● **EXERCISE BRIEF**
Go line by line through the records and tally those that include "gives". Respond with the tally only.

(Data extracted from a collection)
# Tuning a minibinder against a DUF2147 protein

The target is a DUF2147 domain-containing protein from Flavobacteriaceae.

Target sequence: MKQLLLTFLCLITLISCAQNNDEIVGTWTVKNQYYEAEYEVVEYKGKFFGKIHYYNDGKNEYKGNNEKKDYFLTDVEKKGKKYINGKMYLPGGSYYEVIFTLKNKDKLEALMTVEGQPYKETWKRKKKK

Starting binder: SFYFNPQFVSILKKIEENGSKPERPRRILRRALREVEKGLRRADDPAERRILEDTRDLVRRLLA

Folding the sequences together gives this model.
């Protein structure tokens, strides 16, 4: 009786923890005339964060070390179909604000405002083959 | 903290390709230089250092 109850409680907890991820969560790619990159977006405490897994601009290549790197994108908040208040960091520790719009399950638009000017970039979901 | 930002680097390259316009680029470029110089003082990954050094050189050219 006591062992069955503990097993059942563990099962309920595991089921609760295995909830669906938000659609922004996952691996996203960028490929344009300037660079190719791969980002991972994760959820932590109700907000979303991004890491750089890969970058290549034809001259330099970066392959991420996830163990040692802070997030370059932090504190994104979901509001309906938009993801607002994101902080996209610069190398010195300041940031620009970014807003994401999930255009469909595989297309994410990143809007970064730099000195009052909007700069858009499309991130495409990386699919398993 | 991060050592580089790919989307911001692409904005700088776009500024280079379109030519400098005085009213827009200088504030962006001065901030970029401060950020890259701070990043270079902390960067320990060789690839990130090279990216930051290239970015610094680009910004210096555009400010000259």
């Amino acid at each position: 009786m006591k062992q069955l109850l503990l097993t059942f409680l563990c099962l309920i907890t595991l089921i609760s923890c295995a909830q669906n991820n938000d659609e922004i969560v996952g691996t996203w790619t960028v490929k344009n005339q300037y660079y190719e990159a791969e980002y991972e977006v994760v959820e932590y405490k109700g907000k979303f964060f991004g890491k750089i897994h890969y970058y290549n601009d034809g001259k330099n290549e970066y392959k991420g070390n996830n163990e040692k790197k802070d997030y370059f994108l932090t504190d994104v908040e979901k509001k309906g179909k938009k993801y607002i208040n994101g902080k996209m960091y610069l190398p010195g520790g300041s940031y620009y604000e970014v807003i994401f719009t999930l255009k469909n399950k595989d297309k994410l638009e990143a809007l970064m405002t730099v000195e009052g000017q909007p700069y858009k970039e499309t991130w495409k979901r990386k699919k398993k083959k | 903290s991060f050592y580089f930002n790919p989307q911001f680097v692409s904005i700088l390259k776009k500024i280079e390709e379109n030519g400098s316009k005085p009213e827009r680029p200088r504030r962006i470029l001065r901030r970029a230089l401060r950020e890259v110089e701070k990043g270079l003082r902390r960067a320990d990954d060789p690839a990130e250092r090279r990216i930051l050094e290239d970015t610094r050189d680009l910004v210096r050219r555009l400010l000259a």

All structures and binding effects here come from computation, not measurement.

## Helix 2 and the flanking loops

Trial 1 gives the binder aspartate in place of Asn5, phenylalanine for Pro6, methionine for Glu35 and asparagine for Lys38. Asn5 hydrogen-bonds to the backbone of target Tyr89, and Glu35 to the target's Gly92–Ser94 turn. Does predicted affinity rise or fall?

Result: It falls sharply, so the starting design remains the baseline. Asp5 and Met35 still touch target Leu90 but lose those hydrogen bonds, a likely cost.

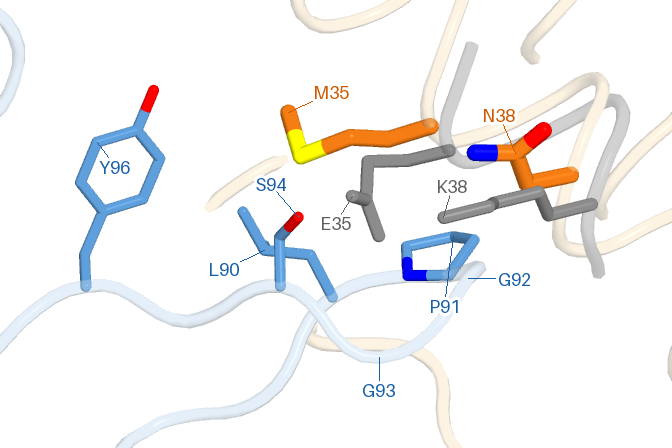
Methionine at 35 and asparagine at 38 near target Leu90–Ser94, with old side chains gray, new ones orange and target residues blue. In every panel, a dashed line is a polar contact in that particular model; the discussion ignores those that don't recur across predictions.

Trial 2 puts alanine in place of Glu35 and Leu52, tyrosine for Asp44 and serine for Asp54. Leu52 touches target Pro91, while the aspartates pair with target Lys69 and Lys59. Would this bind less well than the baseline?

● **ANSWER SECTION**
2